The problem is, while Putin was happy to play the high wire act and absorb damaging economic sanctions the collapse in energy prices, whether cooked up by Saudi Arabia in cahoots with the Whitehouse or not, is bad, bad news. Not that the economy was in great shape anyway. All of a sudden, the $720bn renovation of the armed forces is looking shaky. Another of Putin's considerations is that Russia must avoid a damaging, long-running war. Chechnya and Georgia were one thing, but overt military intervention in Ukraine threatens pitting a largely conscript army against a motivated and increasingly well-armed opposition. Shades of Afghanistan? The bottom line for Putin is the security of his own power and authoritarian rule. Confronting the West reaps him some political capital, but further investments threaten diminishing returns as Russia's other problems mount. He doesn't want to add thousands of tricolor-draped coffins to the regime's difficulties.

What then does Putin want? Formed within the internal security bowels of the decaying Soviet state, he's imbibed the objectives of the gerontocracy that used to run the place. He wants firm government, secure borders, a non-violable sphere of influence, and to strut around the world stage like a power not locked into demographic decline and an economy dependent on primary industry.

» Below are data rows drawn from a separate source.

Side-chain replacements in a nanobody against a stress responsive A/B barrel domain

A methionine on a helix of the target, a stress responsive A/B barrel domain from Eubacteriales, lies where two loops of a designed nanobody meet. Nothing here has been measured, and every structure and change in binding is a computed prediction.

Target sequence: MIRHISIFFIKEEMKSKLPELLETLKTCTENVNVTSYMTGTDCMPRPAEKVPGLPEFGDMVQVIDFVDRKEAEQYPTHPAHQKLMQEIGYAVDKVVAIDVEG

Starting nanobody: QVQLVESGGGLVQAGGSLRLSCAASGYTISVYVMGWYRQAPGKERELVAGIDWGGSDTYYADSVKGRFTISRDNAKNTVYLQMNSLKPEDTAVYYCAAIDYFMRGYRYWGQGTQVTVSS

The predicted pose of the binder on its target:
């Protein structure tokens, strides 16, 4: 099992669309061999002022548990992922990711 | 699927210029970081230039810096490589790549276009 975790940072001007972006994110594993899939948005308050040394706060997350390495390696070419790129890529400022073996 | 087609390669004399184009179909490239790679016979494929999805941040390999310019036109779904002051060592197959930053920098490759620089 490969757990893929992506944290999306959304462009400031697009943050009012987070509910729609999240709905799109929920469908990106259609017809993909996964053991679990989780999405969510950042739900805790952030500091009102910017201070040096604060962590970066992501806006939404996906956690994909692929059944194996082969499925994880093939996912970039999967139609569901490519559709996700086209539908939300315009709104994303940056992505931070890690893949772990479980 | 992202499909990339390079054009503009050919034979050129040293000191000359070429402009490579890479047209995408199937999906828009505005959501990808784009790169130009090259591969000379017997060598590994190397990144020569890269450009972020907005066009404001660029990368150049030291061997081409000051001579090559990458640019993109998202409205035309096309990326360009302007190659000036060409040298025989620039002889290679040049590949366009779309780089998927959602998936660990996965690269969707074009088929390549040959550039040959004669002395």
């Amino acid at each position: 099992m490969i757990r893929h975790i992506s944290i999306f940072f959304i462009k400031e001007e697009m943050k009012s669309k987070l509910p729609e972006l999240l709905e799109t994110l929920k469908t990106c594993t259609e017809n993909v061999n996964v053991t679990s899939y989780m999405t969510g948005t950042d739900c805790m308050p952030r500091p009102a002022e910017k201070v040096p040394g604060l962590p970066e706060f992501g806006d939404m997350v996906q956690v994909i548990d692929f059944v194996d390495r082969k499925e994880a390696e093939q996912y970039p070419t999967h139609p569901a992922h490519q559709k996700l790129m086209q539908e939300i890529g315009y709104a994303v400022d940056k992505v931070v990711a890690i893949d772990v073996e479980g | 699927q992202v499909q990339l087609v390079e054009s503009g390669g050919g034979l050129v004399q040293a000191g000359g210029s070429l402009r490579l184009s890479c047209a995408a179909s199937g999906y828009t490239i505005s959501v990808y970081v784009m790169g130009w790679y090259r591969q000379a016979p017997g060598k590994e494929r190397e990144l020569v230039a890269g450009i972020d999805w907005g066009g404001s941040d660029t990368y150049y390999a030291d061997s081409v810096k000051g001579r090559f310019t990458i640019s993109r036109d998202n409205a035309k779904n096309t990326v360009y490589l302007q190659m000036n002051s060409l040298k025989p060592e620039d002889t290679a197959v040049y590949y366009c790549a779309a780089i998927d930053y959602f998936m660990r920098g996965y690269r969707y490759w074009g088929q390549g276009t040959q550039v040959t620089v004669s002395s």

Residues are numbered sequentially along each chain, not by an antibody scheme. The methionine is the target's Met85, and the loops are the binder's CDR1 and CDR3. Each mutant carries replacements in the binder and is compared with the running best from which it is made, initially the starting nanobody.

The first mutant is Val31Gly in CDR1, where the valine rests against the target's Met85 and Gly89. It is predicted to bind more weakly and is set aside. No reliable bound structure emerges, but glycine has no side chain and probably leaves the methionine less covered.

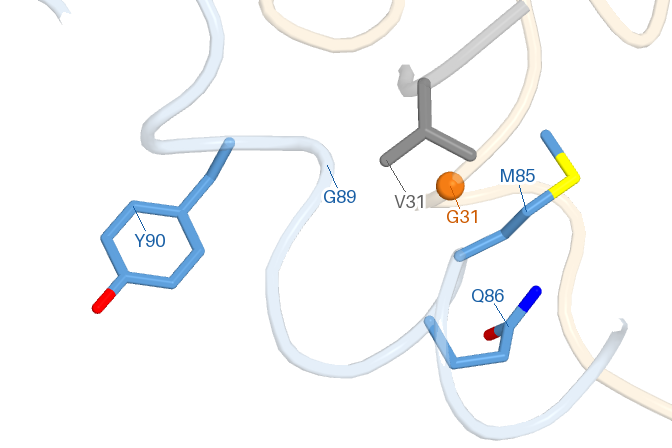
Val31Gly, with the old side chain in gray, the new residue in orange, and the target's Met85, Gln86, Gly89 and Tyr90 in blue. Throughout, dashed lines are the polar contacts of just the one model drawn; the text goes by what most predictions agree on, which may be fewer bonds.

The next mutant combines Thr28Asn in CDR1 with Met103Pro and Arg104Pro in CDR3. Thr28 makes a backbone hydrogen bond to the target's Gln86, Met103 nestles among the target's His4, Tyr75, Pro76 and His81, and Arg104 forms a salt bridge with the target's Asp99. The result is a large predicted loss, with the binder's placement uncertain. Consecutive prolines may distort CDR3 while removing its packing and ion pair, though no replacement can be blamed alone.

Unfortunately, the intellectual poverty of British political discourse demands this comes with the customary disclaimer. It is preferable that Ukraine stays together and graduates to EU membership. I'd like to see a thorough democratisation of the Russian Federation and for it to take up a seat at Brussels also. I also believe that what should matter when it comes to recalcitrant national minorities wherever they're found is the aspirations and hopes of the people on the ground, not the convenience or otherwise of lines on maps and spheres of influence for the bigger powers. That also applies to the geographical contiguous Russian minority of East Ukraine and Crimea. No amount of paid-for agitators sent by Moscow can whip up a sense of common identity and hard-done-to grievances if they don't already exist. It has to be said: the job of analysis is always to understand and explain what's happening, which is different to excusing and apologising.